Mais là où l'histoire de
J.K. Rowling reste très lisse, le cycle de
Philip Pullman se veut critique, voir douloureux, pour les institutions, et en particulier l'Eglise. L'auteur, athée
non seulement convaincu mais aussi revendicatif. L'attaque contre l'Eglise est virulente dans
Les Royaumes du nord, ce qui lui fut reproché (mais qui n'a pas bloqué
le succès du roman): Dénonciation de la manipulation des classes religieuses sur le commun des mortels, des mensonges d'état, et bien entendu, au fond, du mensonge absolu
que représente Dieu.
Le rôle des parents est aussi fortement critiqué dans le roman. Mais, il ne faut pas prendre à la lettre les rapports amour/haine entre les parents de
l'héroïne et cette dernière. Là aussi, le symbolisme anticlérical est fort, avec l'un luttant contre l'Eglise, et l'autre pour, et dans les deux cas contre
Lyra. Le passage, non pas encore à l'âge adulte, mais à l'adolescence est bien souvent violent. Et comme la vérité est toujours (normalement)
véhiculée par les parents, ici absents, il est tout à fait normal que Lyra fasse appel à un être extérieur, en l'occurrence
l'aléthiomètre, relique pratiquement intelligente.
L'un des succès du roman tient aussi dans des personnages qui suivent les humains partout, les daemons. Qui, en effet, n'a jamais rêvé d'avoir un ami magique? L'auteur
a eu l'idée de ces personnages, désormais indissociables de la saga, pour rendre explicite les premiers chapitres du roman, où Lyra se glisse dans le salon où
se réunissent les grandes instances du Jordan College. En donnant à son héroïne un personnage à qui parler,
Philip Pullman se donne ainsi la possibilité d'expliquer les événements de façon naturelle.
Le roman est très mouvementé, avec de nombreux retournements de situations, des personnages attachants, et un fond plutôt intéressant. Mais, le cycle reste
écrit à destination d'un jeune public, et les adultes sentiront parfois lourdement le poids narratif que cela implique. En comparaison, un
Harry Potter se lit plus facilement quel que soit son âge.

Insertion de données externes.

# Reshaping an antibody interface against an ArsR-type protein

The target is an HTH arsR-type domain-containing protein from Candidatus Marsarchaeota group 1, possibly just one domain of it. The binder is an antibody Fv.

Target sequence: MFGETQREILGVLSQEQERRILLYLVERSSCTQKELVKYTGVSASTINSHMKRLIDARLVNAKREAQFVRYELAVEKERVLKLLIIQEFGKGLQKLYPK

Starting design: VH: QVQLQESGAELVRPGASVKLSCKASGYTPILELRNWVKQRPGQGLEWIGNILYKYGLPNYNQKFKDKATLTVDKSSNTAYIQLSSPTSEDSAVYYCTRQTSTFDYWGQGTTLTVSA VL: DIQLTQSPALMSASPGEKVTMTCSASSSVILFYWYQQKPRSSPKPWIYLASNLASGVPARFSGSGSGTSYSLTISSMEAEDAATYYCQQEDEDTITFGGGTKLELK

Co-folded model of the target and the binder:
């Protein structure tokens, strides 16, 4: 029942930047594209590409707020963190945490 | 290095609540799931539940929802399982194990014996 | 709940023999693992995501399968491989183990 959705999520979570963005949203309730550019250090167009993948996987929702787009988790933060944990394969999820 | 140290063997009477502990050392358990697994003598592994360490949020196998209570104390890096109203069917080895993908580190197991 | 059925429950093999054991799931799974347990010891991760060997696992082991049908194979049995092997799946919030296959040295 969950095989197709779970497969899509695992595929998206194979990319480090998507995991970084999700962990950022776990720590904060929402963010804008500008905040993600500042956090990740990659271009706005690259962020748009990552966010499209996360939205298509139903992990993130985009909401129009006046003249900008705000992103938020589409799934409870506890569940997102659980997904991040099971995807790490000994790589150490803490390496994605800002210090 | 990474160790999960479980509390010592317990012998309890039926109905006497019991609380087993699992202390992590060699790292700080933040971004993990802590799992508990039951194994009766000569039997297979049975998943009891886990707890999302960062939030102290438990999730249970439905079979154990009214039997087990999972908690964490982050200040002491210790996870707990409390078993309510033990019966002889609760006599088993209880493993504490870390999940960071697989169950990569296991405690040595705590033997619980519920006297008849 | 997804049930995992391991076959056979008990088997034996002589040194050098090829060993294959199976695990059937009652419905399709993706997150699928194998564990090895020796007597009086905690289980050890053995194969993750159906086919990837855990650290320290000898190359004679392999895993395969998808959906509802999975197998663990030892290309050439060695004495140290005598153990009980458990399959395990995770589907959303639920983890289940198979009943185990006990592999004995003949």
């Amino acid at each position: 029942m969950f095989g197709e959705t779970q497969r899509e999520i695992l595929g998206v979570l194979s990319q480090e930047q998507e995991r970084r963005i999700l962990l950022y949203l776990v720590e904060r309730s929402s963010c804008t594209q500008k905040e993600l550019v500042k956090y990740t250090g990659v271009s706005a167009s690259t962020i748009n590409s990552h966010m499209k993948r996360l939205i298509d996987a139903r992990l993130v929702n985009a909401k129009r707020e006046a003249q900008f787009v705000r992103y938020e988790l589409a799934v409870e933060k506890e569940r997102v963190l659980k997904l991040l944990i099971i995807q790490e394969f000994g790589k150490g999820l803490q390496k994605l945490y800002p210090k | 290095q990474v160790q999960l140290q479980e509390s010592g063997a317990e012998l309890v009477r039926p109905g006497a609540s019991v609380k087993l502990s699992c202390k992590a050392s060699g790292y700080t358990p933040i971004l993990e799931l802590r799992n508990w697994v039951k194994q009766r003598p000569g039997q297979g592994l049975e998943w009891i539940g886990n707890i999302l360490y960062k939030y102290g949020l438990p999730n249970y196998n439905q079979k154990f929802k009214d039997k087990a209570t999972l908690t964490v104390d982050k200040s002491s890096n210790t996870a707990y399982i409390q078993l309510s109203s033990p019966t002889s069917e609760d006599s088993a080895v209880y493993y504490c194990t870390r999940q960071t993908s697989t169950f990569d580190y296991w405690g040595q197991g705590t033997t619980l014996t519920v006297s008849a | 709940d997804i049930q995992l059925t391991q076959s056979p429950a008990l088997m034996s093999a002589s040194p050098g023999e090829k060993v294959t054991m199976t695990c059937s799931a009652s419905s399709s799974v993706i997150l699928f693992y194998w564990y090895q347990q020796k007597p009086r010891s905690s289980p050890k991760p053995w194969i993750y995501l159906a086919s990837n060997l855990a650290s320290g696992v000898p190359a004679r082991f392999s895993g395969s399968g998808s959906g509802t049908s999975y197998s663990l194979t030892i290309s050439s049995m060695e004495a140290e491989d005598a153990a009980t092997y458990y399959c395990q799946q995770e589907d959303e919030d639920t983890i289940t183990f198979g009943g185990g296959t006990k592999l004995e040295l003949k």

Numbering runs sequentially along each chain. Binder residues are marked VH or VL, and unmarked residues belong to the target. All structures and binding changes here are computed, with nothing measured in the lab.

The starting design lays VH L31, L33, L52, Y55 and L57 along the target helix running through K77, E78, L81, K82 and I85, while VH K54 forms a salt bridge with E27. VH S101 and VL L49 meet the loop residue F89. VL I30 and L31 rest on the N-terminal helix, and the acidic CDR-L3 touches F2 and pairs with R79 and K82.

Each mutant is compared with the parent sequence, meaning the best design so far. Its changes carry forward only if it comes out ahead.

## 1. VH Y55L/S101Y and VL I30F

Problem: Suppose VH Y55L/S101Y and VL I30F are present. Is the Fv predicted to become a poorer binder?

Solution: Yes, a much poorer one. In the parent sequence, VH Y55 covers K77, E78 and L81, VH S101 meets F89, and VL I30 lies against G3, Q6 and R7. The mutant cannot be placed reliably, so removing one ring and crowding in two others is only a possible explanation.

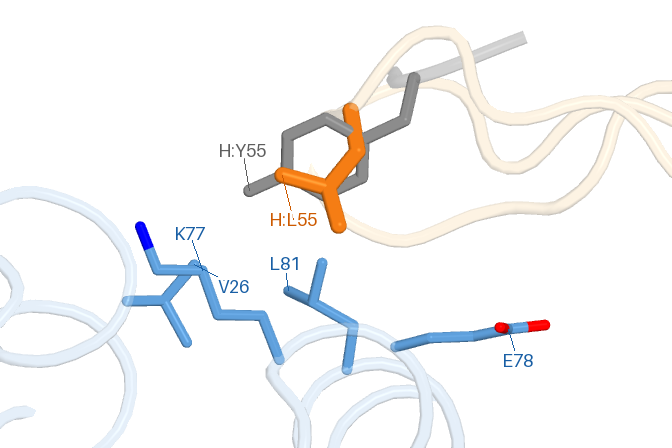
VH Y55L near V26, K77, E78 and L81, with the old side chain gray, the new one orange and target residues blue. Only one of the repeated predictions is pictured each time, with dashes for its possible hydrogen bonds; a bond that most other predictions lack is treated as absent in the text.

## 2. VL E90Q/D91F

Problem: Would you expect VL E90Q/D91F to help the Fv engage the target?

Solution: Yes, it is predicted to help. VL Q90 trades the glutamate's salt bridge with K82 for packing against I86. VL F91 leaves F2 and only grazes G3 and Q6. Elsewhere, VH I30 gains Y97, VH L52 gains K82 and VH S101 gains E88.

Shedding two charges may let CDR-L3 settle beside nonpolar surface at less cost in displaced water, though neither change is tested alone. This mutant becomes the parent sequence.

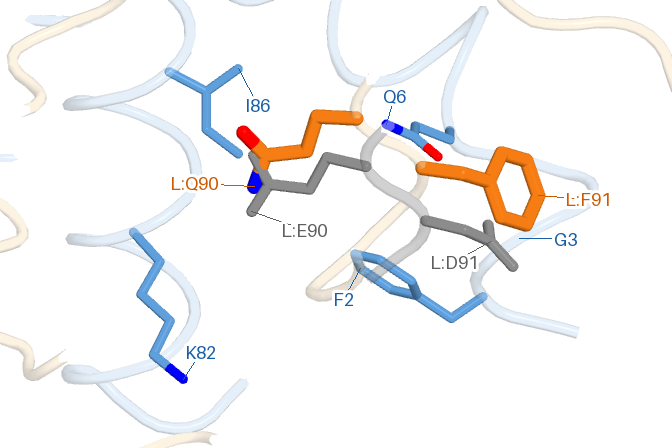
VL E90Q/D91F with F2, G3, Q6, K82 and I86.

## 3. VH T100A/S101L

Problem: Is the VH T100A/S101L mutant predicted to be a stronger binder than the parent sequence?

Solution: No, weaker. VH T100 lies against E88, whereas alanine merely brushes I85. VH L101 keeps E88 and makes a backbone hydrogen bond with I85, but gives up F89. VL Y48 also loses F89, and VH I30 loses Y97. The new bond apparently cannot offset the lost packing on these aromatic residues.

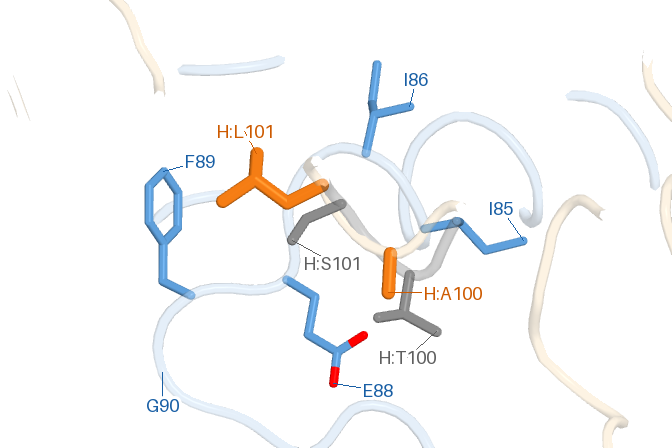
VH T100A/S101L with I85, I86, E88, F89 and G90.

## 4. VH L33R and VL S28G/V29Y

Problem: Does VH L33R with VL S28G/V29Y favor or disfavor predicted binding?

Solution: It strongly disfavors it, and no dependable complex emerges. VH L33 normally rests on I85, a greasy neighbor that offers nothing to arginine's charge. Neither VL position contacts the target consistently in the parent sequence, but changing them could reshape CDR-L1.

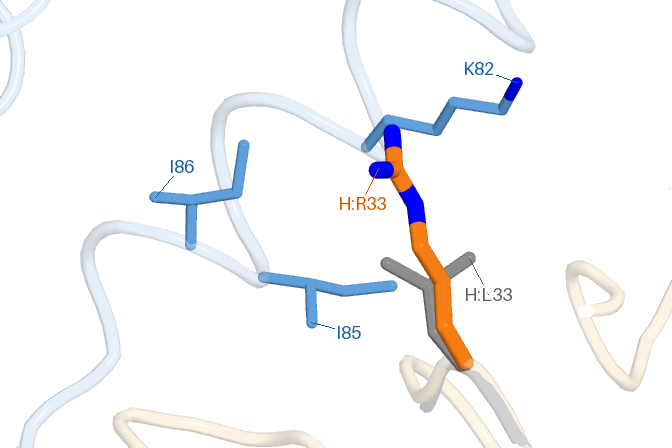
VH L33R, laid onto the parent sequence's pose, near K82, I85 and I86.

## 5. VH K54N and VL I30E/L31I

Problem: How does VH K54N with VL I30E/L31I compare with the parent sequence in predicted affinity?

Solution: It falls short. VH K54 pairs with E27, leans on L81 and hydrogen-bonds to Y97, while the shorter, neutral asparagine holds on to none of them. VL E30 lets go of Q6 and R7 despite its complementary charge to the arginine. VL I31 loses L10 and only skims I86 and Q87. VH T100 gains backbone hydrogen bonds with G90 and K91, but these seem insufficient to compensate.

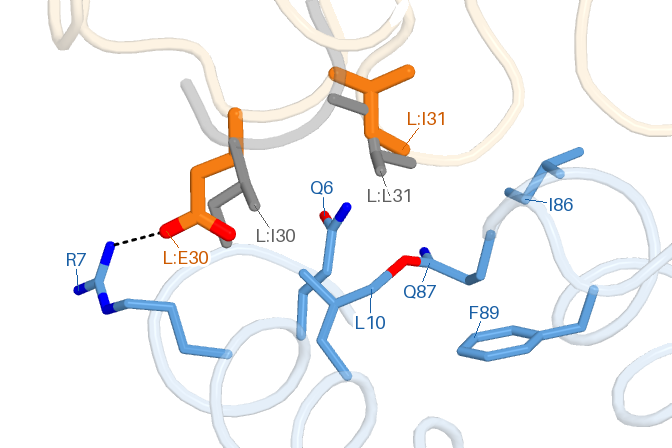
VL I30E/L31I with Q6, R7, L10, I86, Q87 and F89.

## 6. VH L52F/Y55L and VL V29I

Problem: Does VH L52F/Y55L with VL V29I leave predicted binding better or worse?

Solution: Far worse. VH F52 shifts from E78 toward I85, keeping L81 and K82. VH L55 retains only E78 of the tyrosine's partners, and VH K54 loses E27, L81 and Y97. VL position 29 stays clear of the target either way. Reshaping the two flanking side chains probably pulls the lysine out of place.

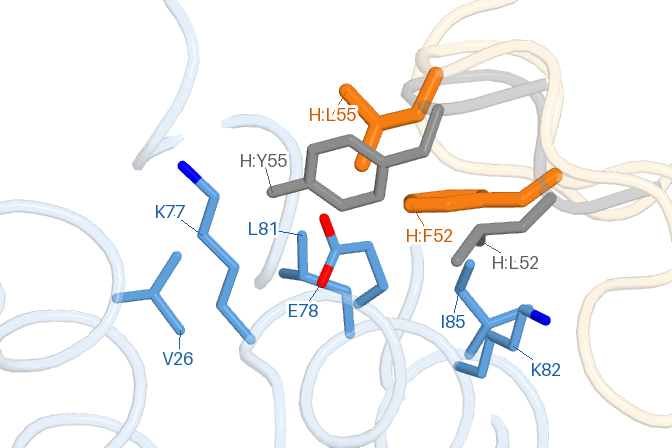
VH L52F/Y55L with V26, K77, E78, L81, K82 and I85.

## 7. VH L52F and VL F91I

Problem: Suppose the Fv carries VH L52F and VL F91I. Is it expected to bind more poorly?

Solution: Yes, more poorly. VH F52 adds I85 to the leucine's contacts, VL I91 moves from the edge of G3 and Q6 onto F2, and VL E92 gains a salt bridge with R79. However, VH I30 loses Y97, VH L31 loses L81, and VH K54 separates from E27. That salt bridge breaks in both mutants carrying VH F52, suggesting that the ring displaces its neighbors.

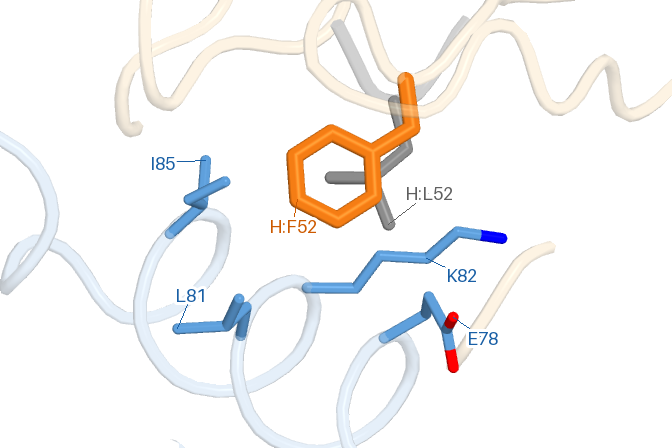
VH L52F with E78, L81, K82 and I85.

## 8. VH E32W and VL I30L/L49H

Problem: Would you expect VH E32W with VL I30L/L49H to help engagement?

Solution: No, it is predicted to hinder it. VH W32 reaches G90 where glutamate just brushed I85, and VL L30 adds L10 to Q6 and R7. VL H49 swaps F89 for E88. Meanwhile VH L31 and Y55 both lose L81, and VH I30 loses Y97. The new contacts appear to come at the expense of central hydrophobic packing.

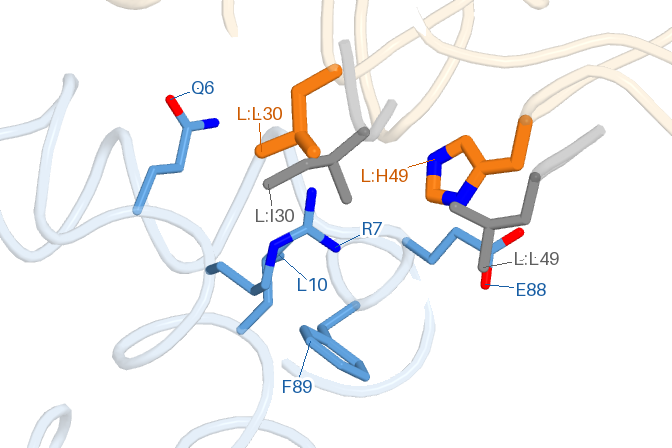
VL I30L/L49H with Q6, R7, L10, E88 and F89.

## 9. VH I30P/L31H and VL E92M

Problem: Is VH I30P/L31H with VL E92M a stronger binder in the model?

Le roman fut porté à l'écran en 2007 par
Chris Wetz sous le nom d'
A la croisée des mondes, la boussole d'or,
reprenant en cela le titre américain (
The Golden Compass) plutôt que le titre anglais (
Northern Lights). Le film n'a pas connu le succès escompté
et les suites ne furent jamais tournés, faisant de ce film une tentative gâché de porter cette oeuvre si intéressante à l'écran.